WHAT IS REQUIRED —
Please transcribe the data below in full, word for word, without the images.

┄┄┄┄┄┄┄┄┄┄┄┄┄┄┄┄┄┄┄┄

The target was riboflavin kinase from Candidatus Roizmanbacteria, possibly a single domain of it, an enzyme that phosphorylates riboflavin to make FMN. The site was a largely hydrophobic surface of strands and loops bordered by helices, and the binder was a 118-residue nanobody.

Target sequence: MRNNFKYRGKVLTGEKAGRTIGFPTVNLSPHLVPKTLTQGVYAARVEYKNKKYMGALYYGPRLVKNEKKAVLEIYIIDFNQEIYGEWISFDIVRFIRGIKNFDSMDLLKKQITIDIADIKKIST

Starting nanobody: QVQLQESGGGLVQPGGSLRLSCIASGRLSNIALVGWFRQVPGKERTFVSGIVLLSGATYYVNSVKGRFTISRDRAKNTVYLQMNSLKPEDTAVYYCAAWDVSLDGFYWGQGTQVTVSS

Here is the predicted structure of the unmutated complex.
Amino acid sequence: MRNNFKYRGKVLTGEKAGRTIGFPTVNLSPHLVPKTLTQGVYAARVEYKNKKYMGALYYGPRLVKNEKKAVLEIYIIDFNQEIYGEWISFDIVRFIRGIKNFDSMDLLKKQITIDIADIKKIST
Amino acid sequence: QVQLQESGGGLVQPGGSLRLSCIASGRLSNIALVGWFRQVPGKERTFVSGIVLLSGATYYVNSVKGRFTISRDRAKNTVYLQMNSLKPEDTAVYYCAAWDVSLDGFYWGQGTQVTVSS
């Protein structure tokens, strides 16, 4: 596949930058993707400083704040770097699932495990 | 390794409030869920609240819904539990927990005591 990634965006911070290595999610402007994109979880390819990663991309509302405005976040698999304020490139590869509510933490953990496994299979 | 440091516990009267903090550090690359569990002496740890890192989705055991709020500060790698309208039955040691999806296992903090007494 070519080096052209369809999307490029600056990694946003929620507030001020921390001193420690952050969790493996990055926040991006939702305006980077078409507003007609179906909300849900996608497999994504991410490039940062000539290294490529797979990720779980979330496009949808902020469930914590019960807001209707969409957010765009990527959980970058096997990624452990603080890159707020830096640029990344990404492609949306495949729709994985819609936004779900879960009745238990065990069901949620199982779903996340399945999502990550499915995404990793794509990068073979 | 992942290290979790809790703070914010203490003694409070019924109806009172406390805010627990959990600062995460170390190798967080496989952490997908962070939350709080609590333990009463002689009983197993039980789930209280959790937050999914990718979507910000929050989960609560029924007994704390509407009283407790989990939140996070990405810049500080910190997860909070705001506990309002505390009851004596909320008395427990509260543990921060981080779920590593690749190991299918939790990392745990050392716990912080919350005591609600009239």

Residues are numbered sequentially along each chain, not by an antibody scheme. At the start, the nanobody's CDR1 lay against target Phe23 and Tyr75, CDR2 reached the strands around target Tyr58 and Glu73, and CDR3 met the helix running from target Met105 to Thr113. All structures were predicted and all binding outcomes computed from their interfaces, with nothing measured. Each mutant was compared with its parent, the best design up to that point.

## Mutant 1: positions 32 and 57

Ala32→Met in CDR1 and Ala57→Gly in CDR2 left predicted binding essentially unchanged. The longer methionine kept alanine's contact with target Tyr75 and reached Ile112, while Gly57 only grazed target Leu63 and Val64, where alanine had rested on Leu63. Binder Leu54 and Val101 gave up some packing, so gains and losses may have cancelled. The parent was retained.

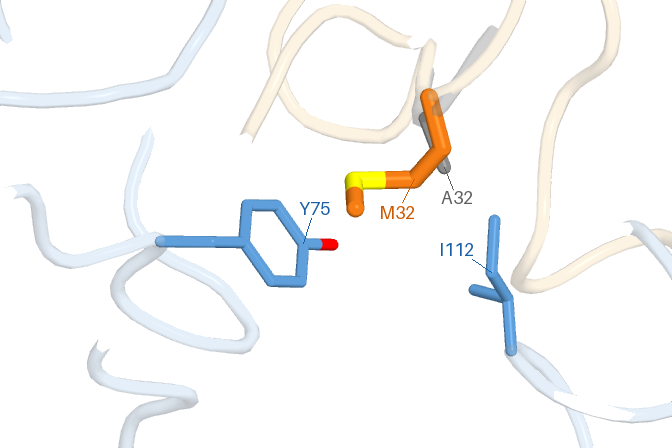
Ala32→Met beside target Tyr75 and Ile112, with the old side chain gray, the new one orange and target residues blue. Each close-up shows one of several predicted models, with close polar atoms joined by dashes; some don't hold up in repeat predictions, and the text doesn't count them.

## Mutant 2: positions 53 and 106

┄┄┄┄┄┄┄┄┄┄┄┄┄┄┄┄┄┄┄┄

EXPECTED ANSWER —
The target was riboflavin kinase from Candidatus Roizmanbacteria, possibly a single domain of it, an enzyme that phosphorylates riboflavin to make FMN. The site was a largely hydrophobic surface of strands and loops bordered by helices, and the binder was a 118-residue nanobody.

Target sequence: MRNNFKYRGKVLTGEKAGRTIGFPTVNLSPHLVPKTLTQGVYAARVEYKNKKYMGALYYGPRLVKNEKKAVLEIYIIDFNQEIYGEWISFDIVRFIRGIKNFDSMDLLKKQITIDIADIKKIST

Starting nanobody: QVQLQESGGGLVQPGGSLRLSCIASGRLSNIALVGWFRQVPGKERTFVSGIVLLSGATYYVNSVKGRFTISRDRAKNTVYLQMNSLKPEDTAVYYCAAWDVSLDGFYWGQGTQVTVSS

Here is the predicted structure of the unmutated complex.
Amino acid sequence: MRNNFKYRGKVLTGEKAGRTIGFPTVNLSPHLVPKTLTQGVYAARVEYKNKKYMGALYYGPRLVKNEKKAVLEIYIIDFNQEIYGEWISFDIVRFIRGIKNFDSMDLLKKQITIDIADIKKIST
Amino acid sequence: QVQLQESGGGLVQPGGSLRLSCIASGRLSNIALVGWFRQVPGKERTFVSGIVLLSGATYYVNSVKGRFTISRDRAKNTVYLQMNSLKPEDTAVYYCAAWDVSLDGFYWGQGTQVTVSS
């Protein structure tokens, strides 16, 4: 596949930058993707400083704040770097699932495990 | 390794409030869920609240819904539990927990005591 990634965006911070290595999610402007994109979880390819990663991309509302405005976040698999304020490139590869509510933490953990496994299979 | 440091516990009267903090550090690359569990002496740890890192989705055991709020500060790698309208039955040691999806296992903090007494 070519080096052209369809999307490029600056990694946003929620507030001020921390001193420690952050969790493996990055926040991006939702305006980077078409507003007609179906909300849900996608497999994504991410490039940062000539290294490529797979990720779980979330496009949808902020469930914590019960807001209707969409957010765009990527959980970058096997990624452990603080890159707020830096640029990344990404492609949306495949729709994985819609936004779900879960009745238990065990069901949620199982779903996340399945999502990550499915995404990793794509990068073979 | 992942290290979790809790703070914010203490003694409070019924109806009172406390805010627990959990600062995460170390190798967080496989952490997908962070939350709080609590333990009463002689009983197993039980789930209280959790937050999914990718979507910000929050989960609560029924007994704390509407009283407790989990939140996070990405810049500080910190997860909070705001506990309002505390009851004596909320008395427990509260543990921060981080779920590593690749190991299918939790990392745990050392716990912080919350005591609600009239």

Residues are numbered sequentially along each chain, not by an antibody scheme. At the start, the nanobody's CDR1 lay against target Phe23 and Tyr75, CDR2 reached the strands around target Tyr58 and Glu73, and CDR3 met the helix running from target Met105 to Thr113. All structures were predicted and all binding outcomes computed from their interfaces, with nothing measured. Each mutant was compared with its parent, the best design up to that point.

## Mutant 1: positions 32 and 57

Ala32→Met in CDR1 and Ala57→Gly in CDR2 left predicted binding essentially unchanged. The longer methionine kept alanine's contact with target Tyr75 and reached Ile112, while Gly57 only grazed target Leu63 and Val64, where alanine had rested on Leu63. Binder Leu54 and Val101 gave up some packing, so gains and losses may have cancelled. The parent was retained.

Ala32→Met beside target Tyr75 and Ile112, with the old side chain gray, the new one orange and target residues blue. Each close-up shows one of several predicted models, with close polar atoms joined by dashes; some don't hold up in repeat predictions, and the text doesn't count them.

## Mutant 2: positions 53 and 106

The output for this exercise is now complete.